O adversário seguinte foi o Cercle Brugge, que no primeiro jogo derrotou o Wisła no seu terreno por 6-1. Terá isto desmotivado a equipa do treinador Kazimierz Moskal? Não, na segunda mão a equipa lutou bravamente, a certa altura já vencia por 3-0 e esteve perto de causar uma surpresa, mas no final, venceu "apenas" por 4-1.  Ainda assim, terminou a sua aventura nas competições europeias com dignidade.

Uma tentativa de regresso

Parecia que, animada por essa reação, a equipa partiria corajosamente para uma vitória confiante na segunda divisão polaca. No entanto, o regresso aos relvados polacos trouxe novamente a desilusão. Três derrotas e três empates nas sete primeiras jornadas colocaram o clube na zona de despromoção...
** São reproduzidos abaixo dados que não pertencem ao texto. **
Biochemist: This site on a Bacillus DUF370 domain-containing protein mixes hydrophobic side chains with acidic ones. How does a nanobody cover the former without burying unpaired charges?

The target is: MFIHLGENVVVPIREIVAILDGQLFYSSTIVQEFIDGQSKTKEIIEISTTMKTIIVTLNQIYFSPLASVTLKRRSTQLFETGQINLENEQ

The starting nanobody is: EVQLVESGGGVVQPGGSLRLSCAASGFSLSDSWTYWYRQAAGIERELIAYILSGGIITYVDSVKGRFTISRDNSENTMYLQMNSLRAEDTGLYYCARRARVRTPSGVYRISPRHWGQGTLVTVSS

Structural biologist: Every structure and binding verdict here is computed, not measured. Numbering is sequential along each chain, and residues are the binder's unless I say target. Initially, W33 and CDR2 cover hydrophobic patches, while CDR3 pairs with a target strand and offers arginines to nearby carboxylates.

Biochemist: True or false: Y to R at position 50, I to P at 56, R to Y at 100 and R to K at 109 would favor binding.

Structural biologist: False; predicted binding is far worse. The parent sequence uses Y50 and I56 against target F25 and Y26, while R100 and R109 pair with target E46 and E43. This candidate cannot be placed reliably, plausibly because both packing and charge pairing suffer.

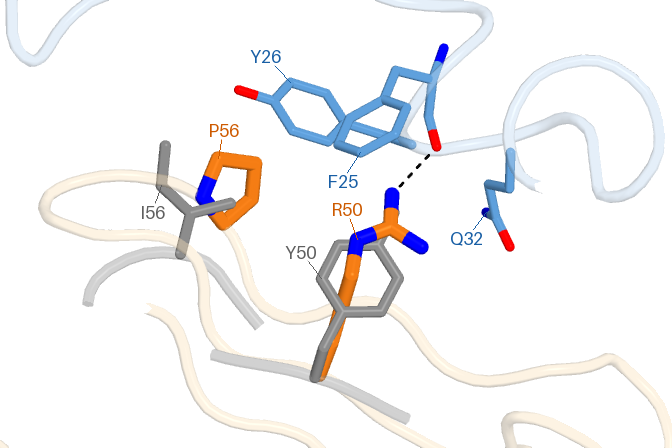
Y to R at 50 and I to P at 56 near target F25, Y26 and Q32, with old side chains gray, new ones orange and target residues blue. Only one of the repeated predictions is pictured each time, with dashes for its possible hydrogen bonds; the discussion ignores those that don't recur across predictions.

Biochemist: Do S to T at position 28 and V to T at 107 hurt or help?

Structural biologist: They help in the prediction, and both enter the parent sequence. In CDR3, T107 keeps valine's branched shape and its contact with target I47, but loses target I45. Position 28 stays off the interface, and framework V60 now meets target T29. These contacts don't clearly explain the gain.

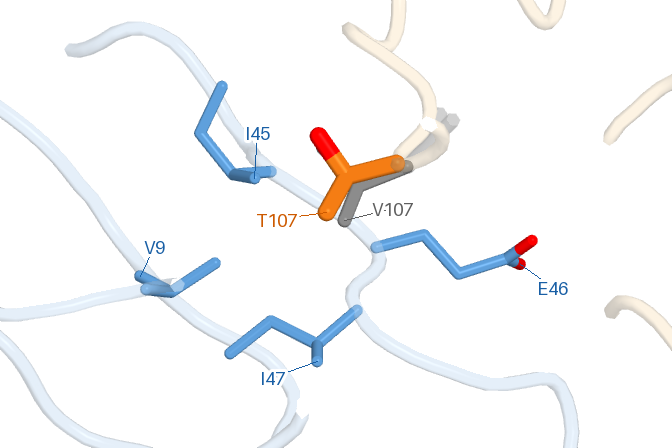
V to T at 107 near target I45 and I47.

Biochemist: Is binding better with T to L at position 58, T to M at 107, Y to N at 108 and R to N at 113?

O Wisła Cracóvia é uma equipa imprevisível
O Wisła Cracóvia é uma equipa imprevisívelFlashscore

Os adeptos estão fartos, os jogadores não sabem como explicar. Mas o presidente Jaroslaw Krolewski não pensa em baixar os braços. Após o último jogo em casa, convocado pelos adeptos, entrou na bancada, pegou no megafone e discutiu com os ultras. Em voz alta, pediu-lhes que o apoiassem e que dessem tempo à equipa. Não os tranquilizou muito, uma vez que a crise se arrasta há anos e a equipa tem tido muito tempo para melhorar, mas ganhou respeito por se dirigir a eles. Conhece algum proprietário de clube que se dirigisse a uma multidão de adeptos zangados e decidisse fazer algo semelhante?

O Wisła Cracóvia é, portanto, uma grande mistura de opostos. É um clube lendário com uma grande tradição gerido por um homem que vive no mundo da tecnologia moderna. Uma equipa que gera uma verdadeira onda de desilusões e alegrias absolutamente inesperadas. Um clube cujos adeptos não o deixam cair, mesmo que por vezes esteja cansado de ser ele próprio.

No domingo, o Wisla faria uma nova tentativa de voltar ao bom caminho, mas o duelo no terreno do Chrobry Glogów foi adiado devido às cheias que assolam o país.